- **DATASET RECORDS**
══════
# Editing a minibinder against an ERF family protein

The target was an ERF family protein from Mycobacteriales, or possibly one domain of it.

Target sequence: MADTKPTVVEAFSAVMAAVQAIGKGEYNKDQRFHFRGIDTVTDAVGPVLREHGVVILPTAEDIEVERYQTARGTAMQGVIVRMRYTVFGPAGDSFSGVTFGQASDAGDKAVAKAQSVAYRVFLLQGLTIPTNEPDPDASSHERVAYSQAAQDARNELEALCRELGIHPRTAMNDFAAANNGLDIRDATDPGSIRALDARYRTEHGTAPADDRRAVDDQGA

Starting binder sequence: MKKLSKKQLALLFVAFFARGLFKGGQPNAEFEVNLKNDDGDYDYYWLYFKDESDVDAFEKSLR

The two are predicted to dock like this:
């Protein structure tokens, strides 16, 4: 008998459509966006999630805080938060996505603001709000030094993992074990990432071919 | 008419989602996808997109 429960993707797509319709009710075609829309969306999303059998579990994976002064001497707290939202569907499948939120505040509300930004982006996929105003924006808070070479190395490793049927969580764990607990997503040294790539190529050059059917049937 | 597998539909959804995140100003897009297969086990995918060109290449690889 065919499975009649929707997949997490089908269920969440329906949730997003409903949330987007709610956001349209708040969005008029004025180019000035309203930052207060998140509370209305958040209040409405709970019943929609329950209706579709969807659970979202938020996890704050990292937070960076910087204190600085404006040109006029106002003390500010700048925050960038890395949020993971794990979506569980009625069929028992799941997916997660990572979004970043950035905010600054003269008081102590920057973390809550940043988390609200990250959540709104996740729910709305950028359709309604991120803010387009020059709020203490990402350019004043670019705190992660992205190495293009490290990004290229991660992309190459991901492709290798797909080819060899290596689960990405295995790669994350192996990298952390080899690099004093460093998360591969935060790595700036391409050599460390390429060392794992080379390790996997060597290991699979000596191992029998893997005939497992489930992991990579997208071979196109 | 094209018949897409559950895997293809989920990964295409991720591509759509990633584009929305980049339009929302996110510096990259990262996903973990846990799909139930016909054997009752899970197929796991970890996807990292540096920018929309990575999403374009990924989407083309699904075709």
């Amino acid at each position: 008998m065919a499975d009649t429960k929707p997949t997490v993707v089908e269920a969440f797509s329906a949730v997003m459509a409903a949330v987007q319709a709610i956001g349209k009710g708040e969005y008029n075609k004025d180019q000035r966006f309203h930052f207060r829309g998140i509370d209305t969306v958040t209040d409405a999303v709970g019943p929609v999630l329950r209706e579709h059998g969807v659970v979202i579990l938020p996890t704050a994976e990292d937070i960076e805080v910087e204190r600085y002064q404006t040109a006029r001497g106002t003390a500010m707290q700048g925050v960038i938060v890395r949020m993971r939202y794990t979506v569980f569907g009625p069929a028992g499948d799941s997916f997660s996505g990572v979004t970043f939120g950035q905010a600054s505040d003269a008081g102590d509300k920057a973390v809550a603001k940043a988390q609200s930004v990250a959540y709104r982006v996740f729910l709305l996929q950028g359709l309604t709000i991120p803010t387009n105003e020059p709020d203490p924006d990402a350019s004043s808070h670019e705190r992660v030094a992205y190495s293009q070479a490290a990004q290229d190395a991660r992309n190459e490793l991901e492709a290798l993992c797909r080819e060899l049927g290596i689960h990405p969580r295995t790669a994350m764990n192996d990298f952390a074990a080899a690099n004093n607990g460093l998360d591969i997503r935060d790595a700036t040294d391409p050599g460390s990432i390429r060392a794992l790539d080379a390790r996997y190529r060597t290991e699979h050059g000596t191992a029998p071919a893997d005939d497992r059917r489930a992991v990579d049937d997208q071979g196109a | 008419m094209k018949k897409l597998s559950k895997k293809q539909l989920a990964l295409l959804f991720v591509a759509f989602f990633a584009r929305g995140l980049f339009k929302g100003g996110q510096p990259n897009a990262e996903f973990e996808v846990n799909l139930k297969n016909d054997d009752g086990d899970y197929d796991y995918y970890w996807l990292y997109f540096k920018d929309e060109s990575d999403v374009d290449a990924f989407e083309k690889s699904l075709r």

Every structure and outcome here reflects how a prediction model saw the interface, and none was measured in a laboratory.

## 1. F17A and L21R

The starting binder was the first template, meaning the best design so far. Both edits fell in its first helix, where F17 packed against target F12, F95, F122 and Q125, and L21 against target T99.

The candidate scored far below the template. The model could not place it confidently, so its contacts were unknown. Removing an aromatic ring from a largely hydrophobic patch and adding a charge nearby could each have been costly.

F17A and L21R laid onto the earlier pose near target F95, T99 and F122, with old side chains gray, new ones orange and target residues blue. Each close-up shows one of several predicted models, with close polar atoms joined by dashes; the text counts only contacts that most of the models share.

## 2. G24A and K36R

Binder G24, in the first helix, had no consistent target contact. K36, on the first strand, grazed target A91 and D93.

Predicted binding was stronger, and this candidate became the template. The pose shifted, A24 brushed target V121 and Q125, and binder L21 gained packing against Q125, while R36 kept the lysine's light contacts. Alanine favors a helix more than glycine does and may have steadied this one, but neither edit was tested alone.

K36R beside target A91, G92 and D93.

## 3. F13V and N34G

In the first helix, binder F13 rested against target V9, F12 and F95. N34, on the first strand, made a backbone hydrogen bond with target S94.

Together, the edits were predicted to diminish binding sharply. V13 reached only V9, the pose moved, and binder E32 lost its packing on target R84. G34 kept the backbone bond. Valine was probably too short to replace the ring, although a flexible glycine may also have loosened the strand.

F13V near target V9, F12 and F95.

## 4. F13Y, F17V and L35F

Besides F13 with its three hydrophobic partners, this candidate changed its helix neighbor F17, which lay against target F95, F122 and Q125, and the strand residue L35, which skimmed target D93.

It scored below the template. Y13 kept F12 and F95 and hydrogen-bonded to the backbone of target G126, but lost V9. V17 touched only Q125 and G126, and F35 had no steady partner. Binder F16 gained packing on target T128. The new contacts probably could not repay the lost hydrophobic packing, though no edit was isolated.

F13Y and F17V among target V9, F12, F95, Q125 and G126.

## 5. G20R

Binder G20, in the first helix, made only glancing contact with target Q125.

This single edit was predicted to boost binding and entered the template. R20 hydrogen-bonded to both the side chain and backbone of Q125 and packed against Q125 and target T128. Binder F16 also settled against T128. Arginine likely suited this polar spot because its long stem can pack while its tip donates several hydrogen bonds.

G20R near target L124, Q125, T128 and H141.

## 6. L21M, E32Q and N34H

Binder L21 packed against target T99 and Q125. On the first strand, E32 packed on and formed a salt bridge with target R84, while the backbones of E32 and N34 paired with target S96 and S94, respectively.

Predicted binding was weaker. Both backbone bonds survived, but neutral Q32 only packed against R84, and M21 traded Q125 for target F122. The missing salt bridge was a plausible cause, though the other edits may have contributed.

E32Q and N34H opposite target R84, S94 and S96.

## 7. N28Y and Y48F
══════
- **WORK REQUEST**
A word-for-word copy of the data is what should be returned.

- **SOLUTION FOR THIS TASK**
# Editing a minibinder against an ERF family protein

The target was an ERF family protein from Mycobacteriales, or possibly one domain of it.

Target sequence: MADTKPTVVEAFSAVMAAVQAIGKGEYNKDQRFHFRGIDTVTDAVGPVLREHGVVILPTAEDIEVERYQTARGTAMQGVIVRMRYTVFGPAGDSFSGVTFGQASDAGDKAVAKAQSVAYRVFLLQGLTIPTNEPDPDASSHERVAYSQAAQDARNELEALCRELGIHPRTAMNDFAAANNGLDIRDATDPGSIRALDARYRTEHGTAPADDRRAVDDQGA

Starting binder sequence: MKKLSKKQLALLFVAFFARGLFKGGQPNAEFEVNLKNDDGDYDYYWLYFKDESDVDAFEKSLR

The two are predicted to dock like this:
């Protein structure tokens, strides 16, 4: 008998459509966006999630805080938060996505603001709000030094993992074990990432071919 | 008419989602996808997109 429960993707797509319709009710075609829309969306999303059998579990994976002064001497707290939202569907499948939120505040509300930004982006996929105003924006808070070479190395490793049927969580764990607990997503040294790539190529050059059917049937 | 597998539909959804995140100003897009297969086990995918060109290449690889 065919499975009649929707997949997490089908269920969440329906949730997003409903949330987007709610956001349209708040969005008029004025180019000035309203930052207060998140509370209305958040209040409405709970019943929609329950209706579709969807659970979202938020996890704050990292937070960076910087204190600085404006040109006029106002003390500010700048925050960038890395949020993971794990979506569980009625069929028992799941997916997660990572979004970043950035905010600054003269008081102590920057973390809550940043988390609200990250959540709104996740729910709305950028359709309604991120803010387009020059709020203490990402350019004043670019705190992660992205190495293009490290990004290229991660992309190459991901492709290798797909080819060899290596689960990405295995790669994350192996990298952390080899690099004093460093998360591969935060790595700036391409050599460390390429060392794992080379390790996997060597290991699979000596191992029998893997005939497992489930992991990579997208071979196109 | 094209018949897409559950895997293809989920990964295409991720591509759509990633584009929305980049339009929302996110510096990259990262996903973990846990799909139930016909054997009752899970197929796991970890996807990292540096920018929309990575999403374009990924989407083309699904075709």
């Amino acid at each position: 008998m065919a499975d009649t429960k929707p997949t997490v993707v089908e269920a969440f797509s329906a949730v997003m459509a409903a949330v987007q319709a709610i956001g349209k009710g708040e969005y008029n075609k004025d180019q000035r966006f309203h930052f207060r829309g998140i509370d209305t969306v958040t209040d409405a999303v709970g019943p929609v999630l329950r209706e579709h059998g969807v659970v979202i579990l938020p996890t704050a994976e990292d937070i960076e805080v910087e204190r600085y002064q404006t040109a006029r001497g106002t003390a500010m707290q700048g925050v960038i938060v890395r949020m993971r939202y794990t979506v569980f569907g009625p069929a028992g499948d799941s997916f997660s996505g990572v979004t970043f939120g950035q905010a600054s505040d003269a008081g102590d509300k920057a973390v809550a603001k940043a988390q609200s930004v990250a959540y709104r982006v996740f729910l709305l996929q950028g359709l309604t709000i991120p803010t387009n105003e020059p709020d203490p924006d990402a350019s004043s808070h670019e705190r992660v030094a992205y190495s293009q070479a490290a990004q290229d190395a991660r992309n190459e490793l991901e492709a290798l993992c797909r080819e060899l049927g290596i689960h990405p969580r295995t790669a994350m764990n192996d990298f952390a074990a080899a690099n004093n607990g460093l998360d591969i997503r935060d790595a700036t040294d391409p050599g460390s990432i390429r060392a794992l790539d080379a390790r996997y190529r060597t290991e699979h050059g000596t191992a029998p071919a893997d005939d497992r059917r489930a992991v990579d049937d997208q071979g196109a | 008419m094209k018949k897409l597998s559950k895997k293809q539909l989920a990964l295409l959804f991720v591509a759509f989602f990633a584009r929305g995140l980049f339009k929302g100003g996110q510096p990259n897009a990262e996903f973990e996808v846990n799909l139930k297969n016909d054997d009752g086990d899970y197929d796991y995918y970890w996807l990292y997109f540096k920018d929309e060109s990575d999403v374009d290449a990924f989407e083309k690889s699904l075709r």

Every structure and outcome here reflects how a prediction model saw the interface, and none was measured in a laboratory.

## 1. F17A and L21R

The starting binder was the first template, meaning the best design so far. Both edits fell in its first helix, where F17 packed against target F12, F95, F122 and Q125, and L21 against target T99.

The candidate scored far below the template. The model could not place it confidently, so its contacts were unknown. Removing an aromatic ring from a largely hydrophobic patch and adding a charge nearby could each have been costly.

F17A and L21R laid onto the earlier pose near target F95, T99 and F122, with old side chains gray, new ones orange and target residues blue. Each close-up shows one of several predicted models, with close polar atoms joined by dashes; the text counts only contacts that most of the models share.

## 2. G24A and K36R

Binder G24, in the first helix, had no consistent target contact. K36, on the first strand, grazed target A91 and D93.

Predicted binding was stronger, and this candidate became the template. The pose shifted, A24 brushed target V121 and Q125, and binder L21 gained packing against Q125, while R36 kept the lysine's light contacts. Alanine favors a helix more than glycine does and may have steadied this one, but neither edit was tested alone.

K36R beside target A91, G92 and D93.

## 3. F13V and N34G

In the first helix, binder F13 rested against target V9, F12 and F95. N34, on the first strand, made a backbone hydrogen bond with target S94.

Together, the edits were predicted to diminish binding sharply. V13 reached only V9, the pose moved, and binder E32 lost its packing on target R84. G34 kept the backbone bond. Valine was probably too short to replace the ring, although a flexible glycine may also have loosened the strand.

F13V near target V9, F12 and F95.

## 4. F13Y, F17V and L35F

Besides F13 with its three hydrophobic partners, this candidate changed its helix neighbor F17, which lay against target F95, F122 and Q125, and the strand residue L35, which skimmed target D93.

It scored below the template. Y13 kept F12 and F95 and hydrogen-bonded to the backbone of target G126, but lost V9. V17 touched only Q125 and G126, and F35 had no steady partner. Binder F16 gained packing on target T128. The new contacts probably could not repay the lost hydrophobic packing, though no edit was isolated.

F13Y and F17V among target V9, F12, F95, Q125 and G126.

## 5. G20R

Binder G20, in the first helix, made only glancing contact with target Q125.

This single edit was predicted to boost binding and entered the template. R20 hydrogen-bonded to both the side chain and backbone of Q125 and packed against Q125 and target T128. Binder F16 also settled against T128. Arginine likely suited this polar spot because its long stem can pack while its tip donates several hydrogen bonds.

G20R near target L124, Q125, T128 and H141.

## 6. L21M, E32Q and N34H

Binder L21 packed against target T99 and Q125. On the first strand, E32 packed on and formed a salt bridge with target R84, while the backbones of E32 and N34 paired with target S96 and S94, respectively.

Predicted binding was weaker. Both backbone bonds survived, but neutral Q32 only packed against R84, and M21 traded Q125 for target F122. The missing salt bridge was a plausible cause, though the other edits may have contributed.

E32Q and N34H opposite target R84, S94 and S96.

## 7. N28Y and Y48F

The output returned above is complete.